[Data excerpts]
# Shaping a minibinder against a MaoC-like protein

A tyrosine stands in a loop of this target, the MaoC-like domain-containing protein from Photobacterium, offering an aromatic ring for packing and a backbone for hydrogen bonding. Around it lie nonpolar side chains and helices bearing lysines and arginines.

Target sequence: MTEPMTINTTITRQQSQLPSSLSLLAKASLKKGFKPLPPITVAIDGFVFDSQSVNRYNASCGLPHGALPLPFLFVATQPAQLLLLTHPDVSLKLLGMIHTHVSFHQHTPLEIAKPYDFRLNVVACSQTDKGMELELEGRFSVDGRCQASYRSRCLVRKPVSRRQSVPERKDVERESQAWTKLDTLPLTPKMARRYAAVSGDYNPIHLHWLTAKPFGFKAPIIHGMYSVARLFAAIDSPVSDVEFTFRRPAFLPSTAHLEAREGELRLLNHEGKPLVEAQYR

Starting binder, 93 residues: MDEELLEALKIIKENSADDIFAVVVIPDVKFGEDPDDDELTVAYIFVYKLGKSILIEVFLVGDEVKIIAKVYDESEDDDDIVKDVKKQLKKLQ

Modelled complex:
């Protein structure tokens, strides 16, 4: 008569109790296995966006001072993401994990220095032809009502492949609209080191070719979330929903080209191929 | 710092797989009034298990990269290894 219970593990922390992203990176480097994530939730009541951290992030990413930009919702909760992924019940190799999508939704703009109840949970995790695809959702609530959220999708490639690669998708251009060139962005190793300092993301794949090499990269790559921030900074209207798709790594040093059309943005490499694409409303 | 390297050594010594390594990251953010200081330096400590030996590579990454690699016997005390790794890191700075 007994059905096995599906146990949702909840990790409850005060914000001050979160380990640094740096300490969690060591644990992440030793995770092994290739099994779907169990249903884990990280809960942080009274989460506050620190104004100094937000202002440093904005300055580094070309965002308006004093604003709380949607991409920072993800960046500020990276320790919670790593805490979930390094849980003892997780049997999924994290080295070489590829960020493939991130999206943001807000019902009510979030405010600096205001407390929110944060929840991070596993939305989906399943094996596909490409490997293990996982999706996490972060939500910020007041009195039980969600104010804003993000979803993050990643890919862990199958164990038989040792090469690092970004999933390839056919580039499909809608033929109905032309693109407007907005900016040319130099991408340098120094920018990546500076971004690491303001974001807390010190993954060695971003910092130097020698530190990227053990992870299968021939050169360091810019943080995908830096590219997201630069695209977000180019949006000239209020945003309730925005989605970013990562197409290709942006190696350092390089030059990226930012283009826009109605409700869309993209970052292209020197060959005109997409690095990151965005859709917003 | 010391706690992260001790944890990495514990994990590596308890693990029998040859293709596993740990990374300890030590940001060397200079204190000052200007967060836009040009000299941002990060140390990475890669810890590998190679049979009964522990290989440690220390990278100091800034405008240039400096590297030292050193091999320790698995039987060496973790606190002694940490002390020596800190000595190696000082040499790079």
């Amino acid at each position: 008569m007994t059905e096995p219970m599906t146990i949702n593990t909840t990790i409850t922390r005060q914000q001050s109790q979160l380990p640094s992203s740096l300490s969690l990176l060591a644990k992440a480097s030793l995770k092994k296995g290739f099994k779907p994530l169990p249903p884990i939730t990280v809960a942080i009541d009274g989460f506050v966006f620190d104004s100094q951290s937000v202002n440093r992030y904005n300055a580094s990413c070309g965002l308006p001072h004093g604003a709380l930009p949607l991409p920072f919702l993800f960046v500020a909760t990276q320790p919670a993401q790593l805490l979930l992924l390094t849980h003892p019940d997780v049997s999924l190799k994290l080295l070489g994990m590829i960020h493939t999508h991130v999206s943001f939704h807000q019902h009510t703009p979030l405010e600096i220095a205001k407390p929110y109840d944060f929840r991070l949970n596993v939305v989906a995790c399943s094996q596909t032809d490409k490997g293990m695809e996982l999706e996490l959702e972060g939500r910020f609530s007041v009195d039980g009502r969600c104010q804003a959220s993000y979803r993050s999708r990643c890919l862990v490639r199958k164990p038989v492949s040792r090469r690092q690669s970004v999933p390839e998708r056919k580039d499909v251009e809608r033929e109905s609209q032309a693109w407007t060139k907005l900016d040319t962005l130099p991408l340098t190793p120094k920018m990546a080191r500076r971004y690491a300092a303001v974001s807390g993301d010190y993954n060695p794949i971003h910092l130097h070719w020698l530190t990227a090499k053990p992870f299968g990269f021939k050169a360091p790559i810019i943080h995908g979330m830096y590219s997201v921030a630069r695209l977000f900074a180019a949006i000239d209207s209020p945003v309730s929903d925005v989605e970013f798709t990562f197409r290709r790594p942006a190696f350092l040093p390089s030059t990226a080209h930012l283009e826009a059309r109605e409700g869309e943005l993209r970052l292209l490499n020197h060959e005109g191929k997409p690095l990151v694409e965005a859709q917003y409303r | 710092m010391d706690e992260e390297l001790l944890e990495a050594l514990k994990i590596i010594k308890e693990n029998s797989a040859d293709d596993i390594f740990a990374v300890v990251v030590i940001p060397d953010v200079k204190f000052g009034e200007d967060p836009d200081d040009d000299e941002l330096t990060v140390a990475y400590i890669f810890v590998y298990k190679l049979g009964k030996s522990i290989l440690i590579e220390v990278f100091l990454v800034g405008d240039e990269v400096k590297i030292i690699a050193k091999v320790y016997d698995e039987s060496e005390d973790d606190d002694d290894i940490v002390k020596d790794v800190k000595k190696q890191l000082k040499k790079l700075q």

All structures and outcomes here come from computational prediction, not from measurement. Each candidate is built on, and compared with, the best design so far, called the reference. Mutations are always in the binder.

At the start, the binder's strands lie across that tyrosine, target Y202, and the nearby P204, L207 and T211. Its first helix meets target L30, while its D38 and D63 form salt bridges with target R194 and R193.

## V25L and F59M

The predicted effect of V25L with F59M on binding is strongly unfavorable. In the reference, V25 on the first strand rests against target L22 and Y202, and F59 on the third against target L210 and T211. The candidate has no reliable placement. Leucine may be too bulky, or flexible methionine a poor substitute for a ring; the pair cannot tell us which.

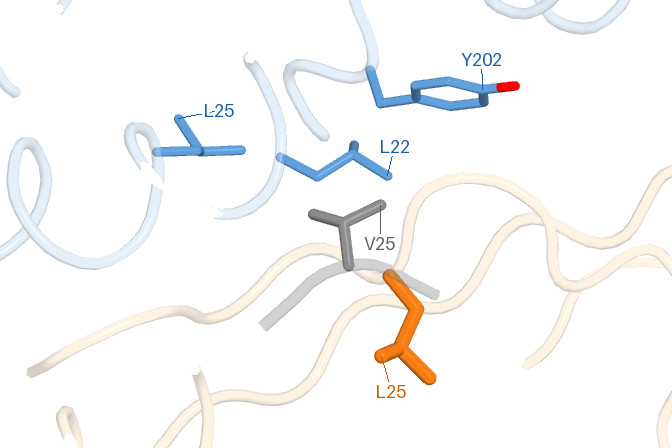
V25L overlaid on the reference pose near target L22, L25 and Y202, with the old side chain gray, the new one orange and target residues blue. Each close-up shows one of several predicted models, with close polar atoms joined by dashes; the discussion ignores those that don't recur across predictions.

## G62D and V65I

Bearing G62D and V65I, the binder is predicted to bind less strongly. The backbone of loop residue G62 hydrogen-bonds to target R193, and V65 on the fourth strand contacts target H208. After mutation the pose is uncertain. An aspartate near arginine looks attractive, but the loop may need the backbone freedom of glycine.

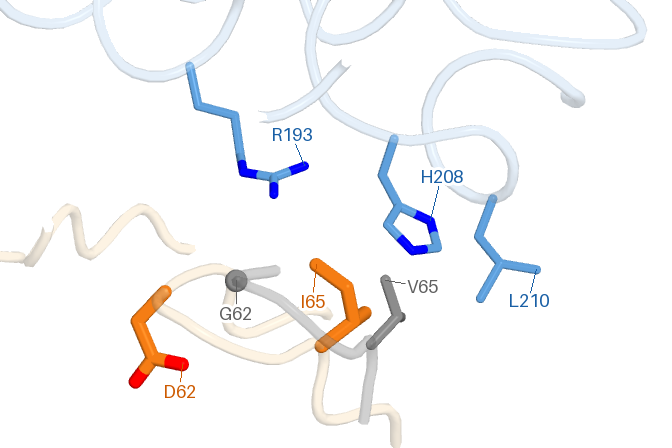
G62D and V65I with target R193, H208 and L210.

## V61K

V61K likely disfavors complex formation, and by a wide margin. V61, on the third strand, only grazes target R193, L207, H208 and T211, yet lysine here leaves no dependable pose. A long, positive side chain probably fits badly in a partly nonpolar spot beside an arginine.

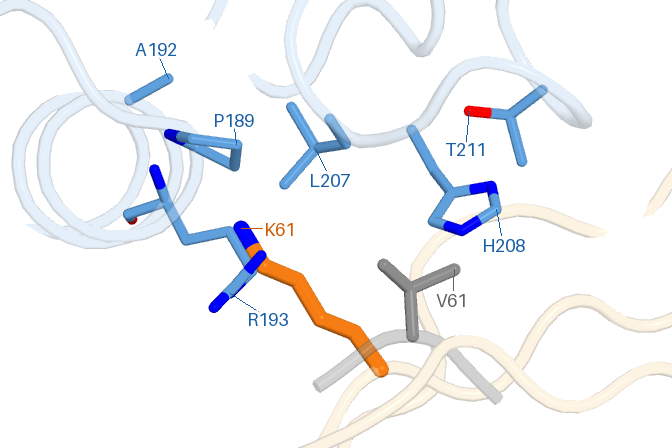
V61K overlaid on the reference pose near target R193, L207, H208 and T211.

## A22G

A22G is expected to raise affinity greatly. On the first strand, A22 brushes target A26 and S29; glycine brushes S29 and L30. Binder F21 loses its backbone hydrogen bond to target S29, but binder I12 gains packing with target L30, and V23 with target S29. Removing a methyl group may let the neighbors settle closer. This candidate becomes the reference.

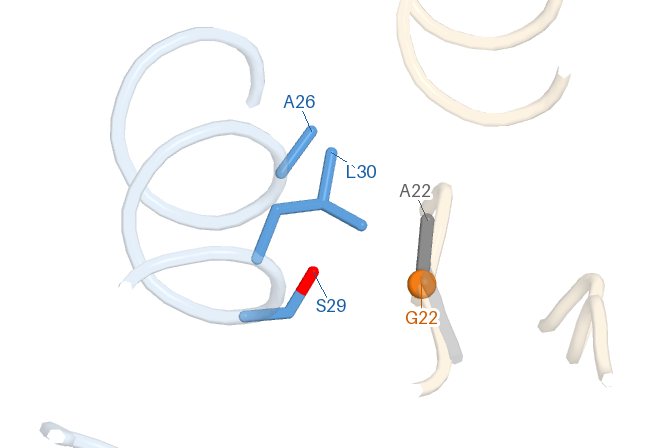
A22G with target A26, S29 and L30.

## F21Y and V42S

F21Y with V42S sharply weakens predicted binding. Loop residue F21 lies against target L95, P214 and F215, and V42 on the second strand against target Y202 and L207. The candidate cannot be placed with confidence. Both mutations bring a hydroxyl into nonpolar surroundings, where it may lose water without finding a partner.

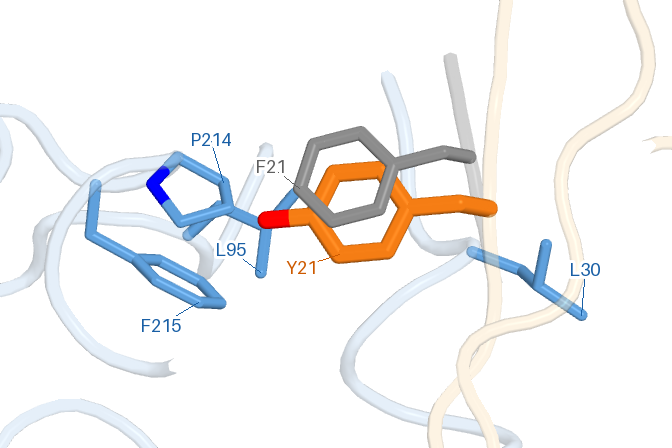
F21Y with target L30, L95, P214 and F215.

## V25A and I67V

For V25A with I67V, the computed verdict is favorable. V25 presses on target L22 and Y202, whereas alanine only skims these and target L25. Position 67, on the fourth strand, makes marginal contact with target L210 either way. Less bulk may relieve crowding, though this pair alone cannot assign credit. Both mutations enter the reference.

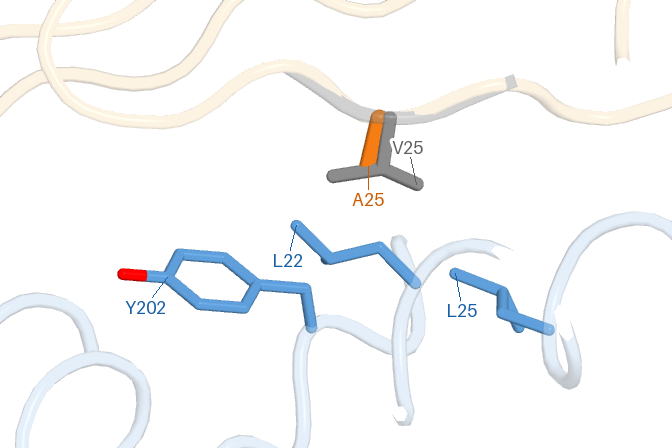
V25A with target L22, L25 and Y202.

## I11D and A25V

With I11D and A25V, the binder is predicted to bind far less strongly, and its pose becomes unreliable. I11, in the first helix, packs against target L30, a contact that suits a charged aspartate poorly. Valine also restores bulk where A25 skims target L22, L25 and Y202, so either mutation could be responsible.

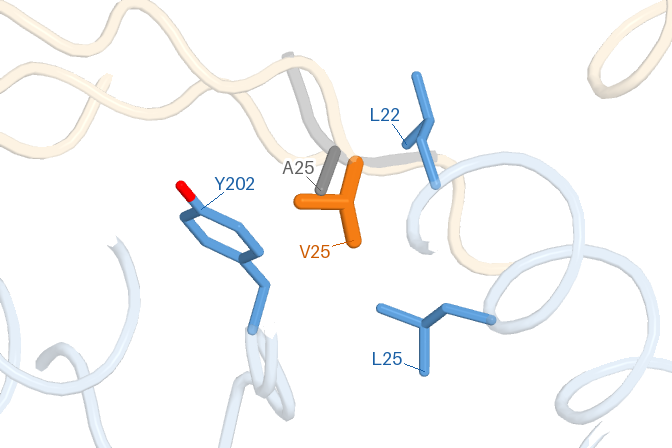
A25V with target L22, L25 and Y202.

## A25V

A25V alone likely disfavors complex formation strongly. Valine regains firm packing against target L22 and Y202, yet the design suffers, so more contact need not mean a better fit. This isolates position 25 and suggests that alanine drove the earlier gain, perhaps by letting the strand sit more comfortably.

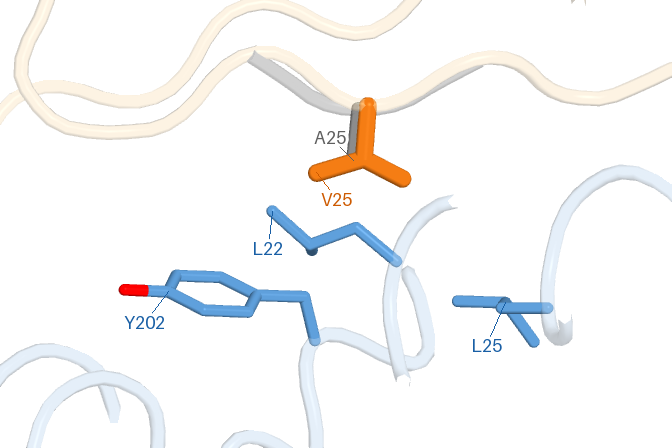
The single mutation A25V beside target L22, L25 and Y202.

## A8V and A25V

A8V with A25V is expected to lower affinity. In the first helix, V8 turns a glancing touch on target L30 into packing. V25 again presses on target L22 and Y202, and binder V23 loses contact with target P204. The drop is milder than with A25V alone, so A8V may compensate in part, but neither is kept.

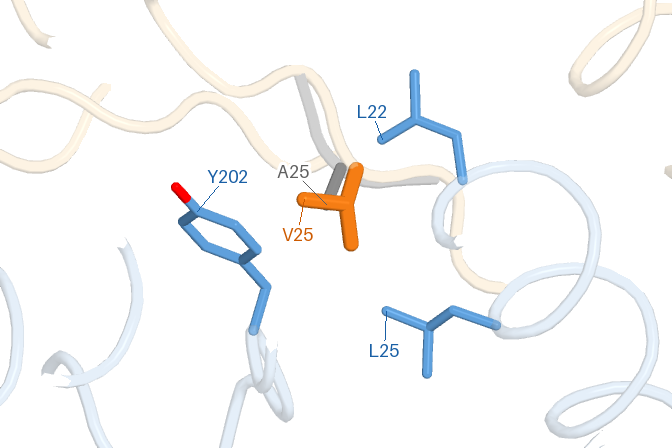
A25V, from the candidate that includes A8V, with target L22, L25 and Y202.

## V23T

Task objective :: All lines above holding the word "residues" make up the answer; copy each one.

Worked solution ::
Starting binder, 93 residues: MDEELLEALKIIKENSADDIFAVVVIPDVKFGEDPDDDELTVAYIFVYKLGKSILIEVFLVGDEVKIIAKVYDESEDDDDIVKDVKKQLKKLQ
V25L overlaid on the reference pose near target L22, L25 and Y202, with the old side chain gray, the new one orange and target residues blue. Each close-up shows one of several predicted models, with close polar atoms joined by dashes; the discussion ignores those that don't recur across predictions.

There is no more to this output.